A simple solution using JTS already exists but does not support self-intersecting polygons and, I believe, is not the fastest. This solution involves creating a Polygon object (for P), a 2-point LineString object (for S), and getting the length of the resulting intersection.

Here is the code that does that:

    GeometryFactory fact = new GeometryFactory();
    WKTReader wktRdr = new WKTReader(fact);

    String wktP = "POLYGON((40 100, 40 20, 120 20, 120 100, 60 40, 40 100))";
    String wktS = "LINESTRING(20 60, 160 60)";
    Geometry pl = wktRdr.read(wktP);
    Geometry ls = wktRdr.read(wktS);
    Geometry in = pl.intersection(ls);
    System.out.println("P = " + pl);
    System.out.println("S = " + ls);
    System.out.println("P intersection S = " + in);
    System.out.println("S length = " + ls.getLength());
    System.out.println("P intersection S length = " + in.getLength());

EDIT: a consideration on self-intersecting polygons: a solution, although maybe not the fastest, could involve pre-processing a self-intersecting polygon by splitting it into multiple non-self-intersecting ones.

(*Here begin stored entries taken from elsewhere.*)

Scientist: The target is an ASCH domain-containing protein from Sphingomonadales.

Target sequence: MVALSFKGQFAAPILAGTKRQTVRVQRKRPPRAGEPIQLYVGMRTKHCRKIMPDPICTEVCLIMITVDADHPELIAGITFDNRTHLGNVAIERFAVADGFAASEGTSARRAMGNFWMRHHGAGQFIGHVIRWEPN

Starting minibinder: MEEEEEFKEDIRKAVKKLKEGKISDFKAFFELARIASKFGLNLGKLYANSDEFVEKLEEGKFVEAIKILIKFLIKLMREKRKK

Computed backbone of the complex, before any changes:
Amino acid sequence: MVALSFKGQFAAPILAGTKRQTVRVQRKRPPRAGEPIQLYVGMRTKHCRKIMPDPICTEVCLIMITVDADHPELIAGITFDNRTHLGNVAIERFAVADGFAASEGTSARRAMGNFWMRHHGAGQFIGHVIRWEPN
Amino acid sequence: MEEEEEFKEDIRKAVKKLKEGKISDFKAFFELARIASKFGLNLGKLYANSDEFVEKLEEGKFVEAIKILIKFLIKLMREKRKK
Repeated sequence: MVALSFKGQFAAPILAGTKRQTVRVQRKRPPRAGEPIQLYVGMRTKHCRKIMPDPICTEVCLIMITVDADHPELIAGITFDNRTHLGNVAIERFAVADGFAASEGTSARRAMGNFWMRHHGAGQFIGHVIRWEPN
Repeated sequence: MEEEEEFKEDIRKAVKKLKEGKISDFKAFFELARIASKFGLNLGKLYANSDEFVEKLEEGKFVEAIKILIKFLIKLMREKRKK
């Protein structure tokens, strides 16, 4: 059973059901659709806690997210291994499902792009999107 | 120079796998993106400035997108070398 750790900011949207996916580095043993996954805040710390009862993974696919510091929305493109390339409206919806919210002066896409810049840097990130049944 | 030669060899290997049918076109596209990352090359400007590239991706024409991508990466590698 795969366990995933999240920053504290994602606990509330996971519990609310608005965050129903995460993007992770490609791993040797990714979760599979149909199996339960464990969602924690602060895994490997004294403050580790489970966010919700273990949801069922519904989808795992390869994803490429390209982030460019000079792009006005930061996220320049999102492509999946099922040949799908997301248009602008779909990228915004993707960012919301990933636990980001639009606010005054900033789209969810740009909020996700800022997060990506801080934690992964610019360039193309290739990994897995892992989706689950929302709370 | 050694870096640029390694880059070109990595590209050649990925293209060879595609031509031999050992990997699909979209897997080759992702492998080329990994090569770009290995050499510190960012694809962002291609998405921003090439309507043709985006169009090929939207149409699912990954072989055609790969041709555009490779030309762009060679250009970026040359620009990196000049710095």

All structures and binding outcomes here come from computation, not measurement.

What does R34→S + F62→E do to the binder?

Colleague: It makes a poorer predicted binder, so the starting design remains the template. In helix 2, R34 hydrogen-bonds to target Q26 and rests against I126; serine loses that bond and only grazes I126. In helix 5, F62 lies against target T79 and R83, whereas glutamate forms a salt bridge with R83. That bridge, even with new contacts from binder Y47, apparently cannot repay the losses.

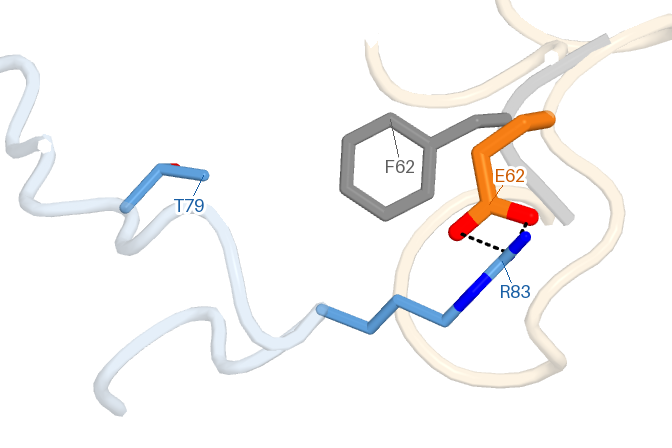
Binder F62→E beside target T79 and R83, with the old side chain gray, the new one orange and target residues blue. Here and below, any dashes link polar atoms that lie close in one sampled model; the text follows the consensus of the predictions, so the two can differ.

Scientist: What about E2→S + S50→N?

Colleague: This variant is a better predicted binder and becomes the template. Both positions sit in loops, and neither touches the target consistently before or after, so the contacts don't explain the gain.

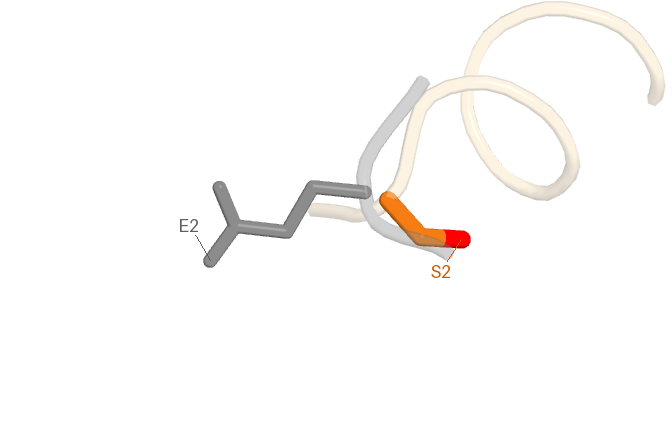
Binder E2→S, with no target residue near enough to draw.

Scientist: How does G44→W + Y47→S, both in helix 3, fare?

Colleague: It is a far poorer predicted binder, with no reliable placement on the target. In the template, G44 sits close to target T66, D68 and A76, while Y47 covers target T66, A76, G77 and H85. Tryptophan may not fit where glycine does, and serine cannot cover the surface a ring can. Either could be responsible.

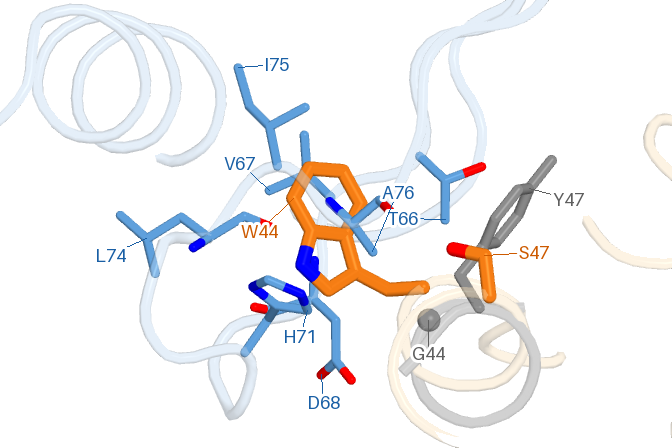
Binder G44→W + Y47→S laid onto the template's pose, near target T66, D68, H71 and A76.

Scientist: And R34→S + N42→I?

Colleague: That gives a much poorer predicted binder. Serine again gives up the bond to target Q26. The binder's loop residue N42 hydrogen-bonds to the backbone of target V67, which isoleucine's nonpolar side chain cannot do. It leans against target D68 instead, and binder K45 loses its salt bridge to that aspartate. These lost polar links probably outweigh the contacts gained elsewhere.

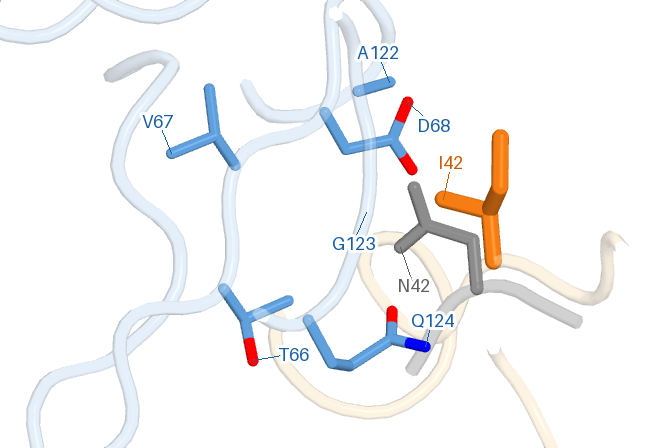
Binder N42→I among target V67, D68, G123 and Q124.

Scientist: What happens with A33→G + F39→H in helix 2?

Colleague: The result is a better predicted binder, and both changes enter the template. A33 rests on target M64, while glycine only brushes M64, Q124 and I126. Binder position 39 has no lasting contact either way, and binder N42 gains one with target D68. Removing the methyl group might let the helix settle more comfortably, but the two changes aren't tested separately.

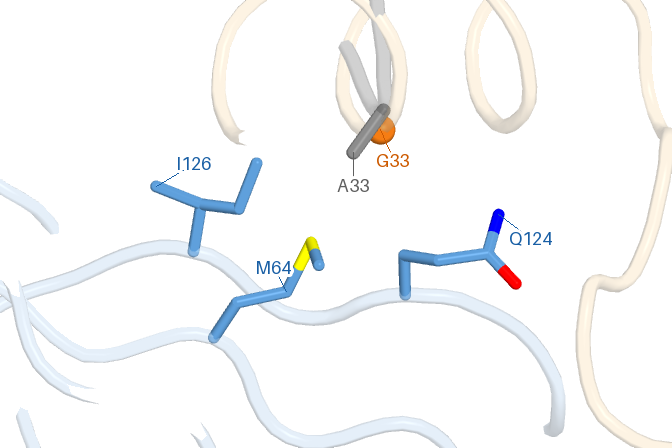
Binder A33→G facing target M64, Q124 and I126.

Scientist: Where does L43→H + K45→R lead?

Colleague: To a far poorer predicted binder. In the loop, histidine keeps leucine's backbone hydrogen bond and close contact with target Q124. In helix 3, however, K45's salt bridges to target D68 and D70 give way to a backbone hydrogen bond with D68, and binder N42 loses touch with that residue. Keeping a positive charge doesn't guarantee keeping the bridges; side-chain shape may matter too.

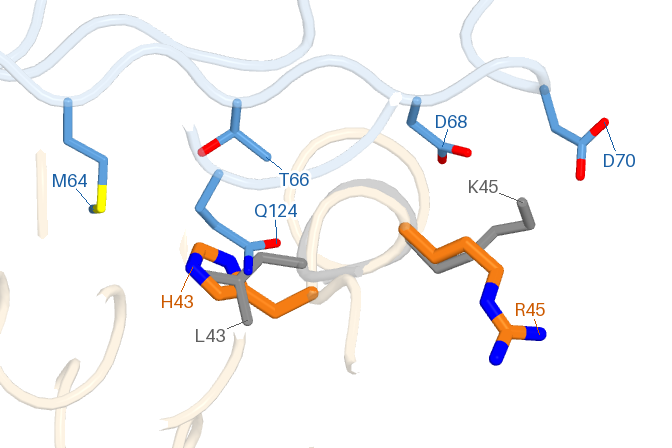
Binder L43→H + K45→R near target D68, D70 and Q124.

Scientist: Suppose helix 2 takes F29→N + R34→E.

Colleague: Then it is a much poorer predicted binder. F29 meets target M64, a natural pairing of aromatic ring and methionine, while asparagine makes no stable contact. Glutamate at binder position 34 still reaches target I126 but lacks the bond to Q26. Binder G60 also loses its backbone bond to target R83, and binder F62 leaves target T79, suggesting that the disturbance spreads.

Some explanations and some pseudo-code on this matter are here: Algorithm to split self-intersected Path2D into several not self-intersected paths?

Answer 1

Finding the intersection length of non-self-intersecting polygons in O(n*log n).

Pseudo-code:

function intersecting_segment_length(set P, segment S):
  let starting_point = the bottom-most, left-most point in P.
  let E1, E2 = the edges of starting_point

  let intersections = new array.
  do:
     while E1 != E2 and E1 does not cross S:
        E1++ //move E1 "clockwise" around P
     while E2 != E1 and E2 does not cross S:
        E2-- //move E2 "counterclockwise" around P
     if E1 != E2:
        p1 = the intersection of E1 and S
        p2 = the intersection of E2 and S
        intersections.add(new line segment from p1 and p2)
  until E1 == E2.

  return sweepline(intersections)

Sweepline pseudo-code:

function sweepline(array segments):
  let points = start and end points of all segments
  sort points as they intersect S

  let last_point = points.first()
  let num_segments = 0 //num segments intersected by sweepline
  let length = 0

  for each point p in points - last_point:
     if p is the leading point in p.owning_segment:
        num_segments++
     else: //trailing point
        num_segments--
        if num_segments % 2 == 0: //I think
           length += distance between p and last_point
     last_point = p

  return length

Complexity:

• Walking edges in P: O(n), where n is the number of edges/vertices in P.
• Sort intersection points: O(m*log m), where m is the number of intersections of P with S.
• Using a sweepline to find total length: O(m).
• Unfortunately, we can construct a "comb-shaped polygon" with O(n) intersections with S, so the total complexity is O(n*log n) in the worst case.

Note:

• If you can determine the self-intersections of P (for example, while you're walking around P), you can inject those events into the sweepline and modify it's algorithm accordingly. The result can probably be done in O(n*log n).
• For a sample sweepline implementation (less pseudo-code), you can look at this answer.